A lack of employment opportunities in U.S. cities makes the lure of youth gangs stronger, while businesses are reluctant to locate in inner cities because crime has made so many neighborhoods too dangerous. Urban shootings also have created a crisis for hospital emergency rooms in the inner cities, costing the health care system $4 billion each year, Mr. Clinton maintains. Tonight, aides said, Mr. Clinton will give a speech in North Carolina outlining his vision of a nation where "job security" goes hand in hand with "health security" and "personal security."
"They are all related," said White House communications director Mark Gearan.
While some critics will find it a bit of a reach to link such disparate administration initiatives as health care reform with the administration- sponsoredcrime legislation now in Congress, there is little doubt that the public is demanding a federal response to the violent crime rate.

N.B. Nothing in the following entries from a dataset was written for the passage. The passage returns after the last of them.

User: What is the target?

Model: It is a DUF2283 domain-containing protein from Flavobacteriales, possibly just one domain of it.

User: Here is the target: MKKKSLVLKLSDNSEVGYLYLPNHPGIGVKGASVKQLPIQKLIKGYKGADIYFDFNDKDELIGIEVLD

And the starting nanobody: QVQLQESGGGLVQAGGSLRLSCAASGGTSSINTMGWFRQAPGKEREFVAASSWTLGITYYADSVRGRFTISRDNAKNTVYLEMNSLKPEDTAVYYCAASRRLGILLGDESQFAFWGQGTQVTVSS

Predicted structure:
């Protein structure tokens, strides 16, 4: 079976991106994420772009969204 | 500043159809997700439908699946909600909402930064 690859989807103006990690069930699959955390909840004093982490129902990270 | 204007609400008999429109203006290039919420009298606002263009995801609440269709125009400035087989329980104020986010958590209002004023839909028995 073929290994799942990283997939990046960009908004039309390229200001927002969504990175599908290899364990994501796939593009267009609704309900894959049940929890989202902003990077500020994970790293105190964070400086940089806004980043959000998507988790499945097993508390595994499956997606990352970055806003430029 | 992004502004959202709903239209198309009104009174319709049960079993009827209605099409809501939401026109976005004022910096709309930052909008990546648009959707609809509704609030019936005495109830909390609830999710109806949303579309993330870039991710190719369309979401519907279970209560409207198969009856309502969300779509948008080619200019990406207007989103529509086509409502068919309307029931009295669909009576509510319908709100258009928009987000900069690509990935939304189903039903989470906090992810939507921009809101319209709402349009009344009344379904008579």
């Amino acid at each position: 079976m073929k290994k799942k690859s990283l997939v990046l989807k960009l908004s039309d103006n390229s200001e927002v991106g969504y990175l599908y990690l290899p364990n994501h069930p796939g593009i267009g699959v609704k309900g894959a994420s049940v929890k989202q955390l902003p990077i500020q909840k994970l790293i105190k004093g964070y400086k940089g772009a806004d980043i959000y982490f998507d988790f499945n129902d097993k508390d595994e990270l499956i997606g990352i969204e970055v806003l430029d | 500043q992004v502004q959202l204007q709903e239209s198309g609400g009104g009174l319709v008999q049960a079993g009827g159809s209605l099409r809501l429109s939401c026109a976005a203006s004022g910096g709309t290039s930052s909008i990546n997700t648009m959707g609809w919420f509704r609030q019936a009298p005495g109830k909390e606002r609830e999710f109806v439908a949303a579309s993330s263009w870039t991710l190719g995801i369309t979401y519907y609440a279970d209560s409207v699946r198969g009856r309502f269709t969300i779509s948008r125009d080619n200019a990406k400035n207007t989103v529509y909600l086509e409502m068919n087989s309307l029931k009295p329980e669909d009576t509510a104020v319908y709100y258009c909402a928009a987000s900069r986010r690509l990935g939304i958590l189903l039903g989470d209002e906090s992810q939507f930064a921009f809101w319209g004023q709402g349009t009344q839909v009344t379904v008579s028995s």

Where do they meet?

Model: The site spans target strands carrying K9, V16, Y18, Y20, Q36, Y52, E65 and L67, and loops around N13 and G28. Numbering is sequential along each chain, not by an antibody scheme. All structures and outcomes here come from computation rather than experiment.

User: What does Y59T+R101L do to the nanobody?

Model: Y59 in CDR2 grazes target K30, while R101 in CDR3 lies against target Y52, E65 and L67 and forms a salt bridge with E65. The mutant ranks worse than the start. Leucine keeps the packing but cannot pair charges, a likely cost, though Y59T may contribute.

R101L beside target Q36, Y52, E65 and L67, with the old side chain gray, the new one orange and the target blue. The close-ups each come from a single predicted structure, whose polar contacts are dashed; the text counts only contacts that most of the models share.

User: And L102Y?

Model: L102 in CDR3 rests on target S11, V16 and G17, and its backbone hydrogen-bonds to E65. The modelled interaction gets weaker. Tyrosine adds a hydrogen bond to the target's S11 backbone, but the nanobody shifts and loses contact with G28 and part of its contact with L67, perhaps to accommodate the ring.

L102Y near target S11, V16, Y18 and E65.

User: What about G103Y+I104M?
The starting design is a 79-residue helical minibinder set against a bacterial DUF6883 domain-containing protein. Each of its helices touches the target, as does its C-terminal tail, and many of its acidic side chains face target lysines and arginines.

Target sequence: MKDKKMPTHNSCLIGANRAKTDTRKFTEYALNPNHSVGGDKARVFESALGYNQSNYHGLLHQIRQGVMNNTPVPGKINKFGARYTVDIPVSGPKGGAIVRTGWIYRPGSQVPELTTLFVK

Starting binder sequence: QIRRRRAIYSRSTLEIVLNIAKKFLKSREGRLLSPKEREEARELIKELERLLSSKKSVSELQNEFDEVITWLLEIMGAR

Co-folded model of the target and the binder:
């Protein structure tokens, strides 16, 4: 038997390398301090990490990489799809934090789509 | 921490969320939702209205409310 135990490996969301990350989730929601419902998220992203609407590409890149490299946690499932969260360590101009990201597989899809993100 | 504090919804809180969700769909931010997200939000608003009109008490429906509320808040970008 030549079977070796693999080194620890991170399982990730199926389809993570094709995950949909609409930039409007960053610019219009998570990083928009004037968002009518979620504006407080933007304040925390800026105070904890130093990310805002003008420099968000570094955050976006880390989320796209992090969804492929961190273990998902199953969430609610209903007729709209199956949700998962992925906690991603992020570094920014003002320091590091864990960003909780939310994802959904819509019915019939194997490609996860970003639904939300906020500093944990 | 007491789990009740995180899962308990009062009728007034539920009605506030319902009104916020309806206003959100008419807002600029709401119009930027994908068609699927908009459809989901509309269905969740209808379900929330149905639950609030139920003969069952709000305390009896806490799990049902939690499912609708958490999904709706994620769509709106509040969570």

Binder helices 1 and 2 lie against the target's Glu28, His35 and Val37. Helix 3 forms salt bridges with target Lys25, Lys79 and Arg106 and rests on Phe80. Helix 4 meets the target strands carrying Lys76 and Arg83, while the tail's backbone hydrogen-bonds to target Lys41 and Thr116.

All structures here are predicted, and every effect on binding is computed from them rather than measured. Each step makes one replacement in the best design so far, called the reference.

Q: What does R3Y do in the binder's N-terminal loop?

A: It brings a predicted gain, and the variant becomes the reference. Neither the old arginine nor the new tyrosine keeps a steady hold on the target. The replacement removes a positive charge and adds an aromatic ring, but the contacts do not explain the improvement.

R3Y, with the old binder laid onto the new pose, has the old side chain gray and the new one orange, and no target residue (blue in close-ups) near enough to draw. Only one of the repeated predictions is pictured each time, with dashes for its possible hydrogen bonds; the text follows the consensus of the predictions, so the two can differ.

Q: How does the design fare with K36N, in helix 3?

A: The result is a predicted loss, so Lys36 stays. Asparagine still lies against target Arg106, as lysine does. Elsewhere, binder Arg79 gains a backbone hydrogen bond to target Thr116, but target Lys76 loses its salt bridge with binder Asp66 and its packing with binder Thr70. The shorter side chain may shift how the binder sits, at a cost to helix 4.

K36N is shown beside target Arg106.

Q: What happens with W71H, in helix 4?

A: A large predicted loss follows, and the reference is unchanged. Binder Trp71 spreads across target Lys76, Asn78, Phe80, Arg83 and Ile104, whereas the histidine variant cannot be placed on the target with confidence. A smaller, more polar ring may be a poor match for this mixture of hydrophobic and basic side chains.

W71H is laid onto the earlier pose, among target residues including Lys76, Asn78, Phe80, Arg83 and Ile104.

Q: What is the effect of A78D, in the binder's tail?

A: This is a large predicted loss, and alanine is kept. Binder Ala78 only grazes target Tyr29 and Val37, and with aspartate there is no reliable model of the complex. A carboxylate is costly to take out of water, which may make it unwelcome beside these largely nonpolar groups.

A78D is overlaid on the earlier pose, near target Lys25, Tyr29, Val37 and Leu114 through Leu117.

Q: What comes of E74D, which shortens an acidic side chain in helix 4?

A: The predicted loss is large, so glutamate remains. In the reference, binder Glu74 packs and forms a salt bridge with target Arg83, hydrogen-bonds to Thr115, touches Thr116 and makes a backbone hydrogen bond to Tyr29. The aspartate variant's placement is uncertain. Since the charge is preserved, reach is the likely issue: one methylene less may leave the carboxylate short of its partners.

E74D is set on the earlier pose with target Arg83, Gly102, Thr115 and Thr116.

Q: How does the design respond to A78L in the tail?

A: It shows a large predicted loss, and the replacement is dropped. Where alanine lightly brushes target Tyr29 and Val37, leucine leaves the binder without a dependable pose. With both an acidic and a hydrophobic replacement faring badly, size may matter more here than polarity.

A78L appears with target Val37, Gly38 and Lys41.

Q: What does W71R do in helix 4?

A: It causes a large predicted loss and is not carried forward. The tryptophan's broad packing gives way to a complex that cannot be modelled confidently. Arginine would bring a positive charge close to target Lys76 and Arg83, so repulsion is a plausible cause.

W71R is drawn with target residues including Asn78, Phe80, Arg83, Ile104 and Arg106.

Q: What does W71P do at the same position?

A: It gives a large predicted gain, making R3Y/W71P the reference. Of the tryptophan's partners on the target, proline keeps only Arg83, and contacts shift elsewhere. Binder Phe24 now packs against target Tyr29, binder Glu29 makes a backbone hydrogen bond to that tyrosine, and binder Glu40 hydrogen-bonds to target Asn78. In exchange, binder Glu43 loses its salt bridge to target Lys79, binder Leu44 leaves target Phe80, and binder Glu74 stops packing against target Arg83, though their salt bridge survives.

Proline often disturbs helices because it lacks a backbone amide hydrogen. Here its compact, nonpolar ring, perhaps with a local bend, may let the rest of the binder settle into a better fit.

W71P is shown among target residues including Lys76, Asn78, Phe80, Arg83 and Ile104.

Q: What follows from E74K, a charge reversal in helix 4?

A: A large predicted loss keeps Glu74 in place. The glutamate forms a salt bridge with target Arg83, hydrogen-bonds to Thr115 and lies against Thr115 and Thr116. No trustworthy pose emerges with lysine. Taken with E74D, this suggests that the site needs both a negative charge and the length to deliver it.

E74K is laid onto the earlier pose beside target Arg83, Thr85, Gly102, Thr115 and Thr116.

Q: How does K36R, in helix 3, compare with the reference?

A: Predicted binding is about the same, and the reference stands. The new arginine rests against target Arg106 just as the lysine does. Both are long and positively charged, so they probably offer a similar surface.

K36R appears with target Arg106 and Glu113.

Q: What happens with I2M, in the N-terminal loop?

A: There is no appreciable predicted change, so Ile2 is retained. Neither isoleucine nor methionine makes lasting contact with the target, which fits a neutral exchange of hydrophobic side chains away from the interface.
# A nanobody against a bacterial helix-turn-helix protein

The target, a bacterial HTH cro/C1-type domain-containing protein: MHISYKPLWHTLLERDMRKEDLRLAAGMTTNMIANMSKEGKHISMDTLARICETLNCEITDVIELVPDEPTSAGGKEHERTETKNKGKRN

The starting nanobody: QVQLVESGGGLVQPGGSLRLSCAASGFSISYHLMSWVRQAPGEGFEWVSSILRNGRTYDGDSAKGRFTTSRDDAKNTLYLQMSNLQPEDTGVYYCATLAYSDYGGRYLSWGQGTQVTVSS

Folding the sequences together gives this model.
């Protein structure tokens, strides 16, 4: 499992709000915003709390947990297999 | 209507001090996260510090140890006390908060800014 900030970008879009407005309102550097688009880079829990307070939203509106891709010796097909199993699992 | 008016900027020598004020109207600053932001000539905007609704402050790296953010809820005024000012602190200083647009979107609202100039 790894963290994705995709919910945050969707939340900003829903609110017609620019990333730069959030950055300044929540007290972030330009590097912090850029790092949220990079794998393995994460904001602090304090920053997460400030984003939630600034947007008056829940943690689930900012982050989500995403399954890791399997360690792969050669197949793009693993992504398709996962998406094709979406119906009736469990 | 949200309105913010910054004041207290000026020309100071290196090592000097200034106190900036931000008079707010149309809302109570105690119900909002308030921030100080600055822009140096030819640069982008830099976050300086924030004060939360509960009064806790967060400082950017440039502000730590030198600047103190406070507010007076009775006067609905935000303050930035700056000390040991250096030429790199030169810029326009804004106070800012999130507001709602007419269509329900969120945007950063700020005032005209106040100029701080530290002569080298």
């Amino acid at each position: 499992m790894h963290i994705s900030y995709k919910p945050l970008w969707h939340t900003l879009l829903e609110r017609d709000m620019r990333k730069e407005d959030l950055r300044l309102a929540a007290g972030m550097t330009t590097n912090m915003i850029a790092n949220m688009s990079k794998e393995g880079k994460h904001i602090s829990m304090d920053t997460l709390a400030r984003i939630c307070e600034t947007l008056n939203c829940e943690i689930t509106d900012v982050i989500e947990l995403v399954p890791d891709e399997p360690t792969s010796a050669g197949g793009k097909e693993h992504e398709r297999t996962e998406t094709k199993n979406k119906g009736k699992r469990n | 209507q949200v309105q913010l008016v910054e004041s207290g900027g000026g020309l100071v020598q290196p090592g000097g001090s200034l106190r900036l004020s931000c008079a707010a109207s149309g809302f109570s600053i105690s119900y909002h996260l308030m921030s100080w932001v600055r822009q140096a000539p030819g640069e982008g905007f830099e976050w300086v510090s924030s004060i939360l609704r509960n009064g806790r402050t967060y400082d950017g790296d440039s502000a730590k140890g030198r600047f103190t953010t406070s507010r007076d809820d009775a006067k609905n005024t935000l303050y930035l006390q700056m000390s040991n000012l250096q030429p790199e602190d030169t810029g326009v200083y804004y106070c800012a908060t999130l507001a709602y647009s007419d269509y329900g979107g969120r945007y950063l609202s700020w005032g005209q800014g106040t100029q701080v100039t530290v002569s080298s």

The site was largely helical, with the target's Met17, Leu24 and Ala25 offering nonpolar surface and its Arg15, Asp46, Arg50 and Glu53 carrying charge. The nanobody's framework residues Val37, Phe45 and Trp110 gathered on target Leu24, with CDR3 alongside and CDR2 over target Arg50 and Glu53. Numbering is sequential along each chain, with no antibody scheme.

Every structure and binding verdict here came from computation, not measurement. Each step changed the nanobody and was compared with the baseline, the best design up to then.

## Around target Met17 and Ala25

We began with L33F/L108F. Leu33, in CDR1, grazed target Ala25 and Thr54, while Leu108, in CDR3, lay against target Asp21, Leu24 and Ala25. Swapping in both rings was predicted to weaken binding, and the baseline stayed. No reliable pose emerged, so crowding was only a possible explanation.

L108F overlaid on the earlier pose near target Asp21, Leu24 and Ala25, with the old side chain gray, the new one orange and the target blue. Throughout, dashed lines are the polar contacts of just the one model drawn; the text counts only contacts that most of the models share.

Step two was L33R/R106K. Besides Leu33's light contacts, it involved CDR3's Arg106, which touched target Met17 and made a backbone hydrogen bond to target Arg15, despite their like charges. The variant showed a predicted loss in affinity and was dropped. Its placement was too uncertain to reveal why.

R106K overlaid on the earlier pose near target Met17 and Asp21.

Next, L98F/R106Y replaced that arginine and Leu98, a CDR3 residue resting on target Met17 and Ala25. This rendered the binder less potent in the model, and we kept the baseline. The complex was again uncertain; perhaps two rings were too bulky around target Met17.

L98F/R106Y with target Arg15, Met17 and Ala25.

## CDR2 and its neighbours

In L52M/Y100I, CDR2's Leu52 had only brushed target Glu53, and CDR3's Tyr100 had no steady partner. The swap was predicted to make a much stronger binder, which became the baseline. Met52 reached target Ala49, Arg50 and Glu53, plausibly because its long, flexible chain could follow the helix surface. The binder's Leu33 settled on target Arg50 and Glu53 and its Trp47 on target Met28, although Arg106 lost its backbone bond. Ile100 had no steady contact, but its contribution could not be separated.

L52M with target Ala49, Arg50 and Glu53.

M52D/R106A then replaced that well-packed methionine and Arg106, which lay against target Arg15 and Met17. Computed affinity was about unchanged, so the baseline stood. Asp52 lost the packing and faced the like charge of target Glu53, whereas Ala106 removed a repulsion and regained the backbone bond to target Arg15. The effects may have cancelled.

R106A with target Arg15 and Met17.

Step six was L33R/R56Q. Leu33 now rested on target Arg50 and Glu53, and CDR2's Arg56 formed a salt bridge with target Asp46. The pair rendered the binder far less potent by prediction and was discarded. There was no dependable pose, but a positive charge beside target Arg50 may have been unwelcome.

Although the United States is at the peak of a virtually unbroken 30-year epidemic of violent crime, for most of that time nationally prominent Democrats have tended to shy away from the issue.
The reasons have varied: Voters often found the Democratic Party too eager to embrace gun control and too squeamish about capital punishment. The party also was reluctant to take on an issue with racial overtones.
In fact, any time Republican presidential candidates even brought up crime, prominent Democrats were quick to accuse them of secretly appealing to racial fears. This attitude was prevalent even in election campaigns last year, when many national Democratic leaders went so far as to insist that crime is not really a federal government issue at all.
As president, Mr. Clinton has learned from his own pollsters that in the public's mind crime is very much a national problem and that a president who downplays it ignores what has become a pervasive and ever-present fear.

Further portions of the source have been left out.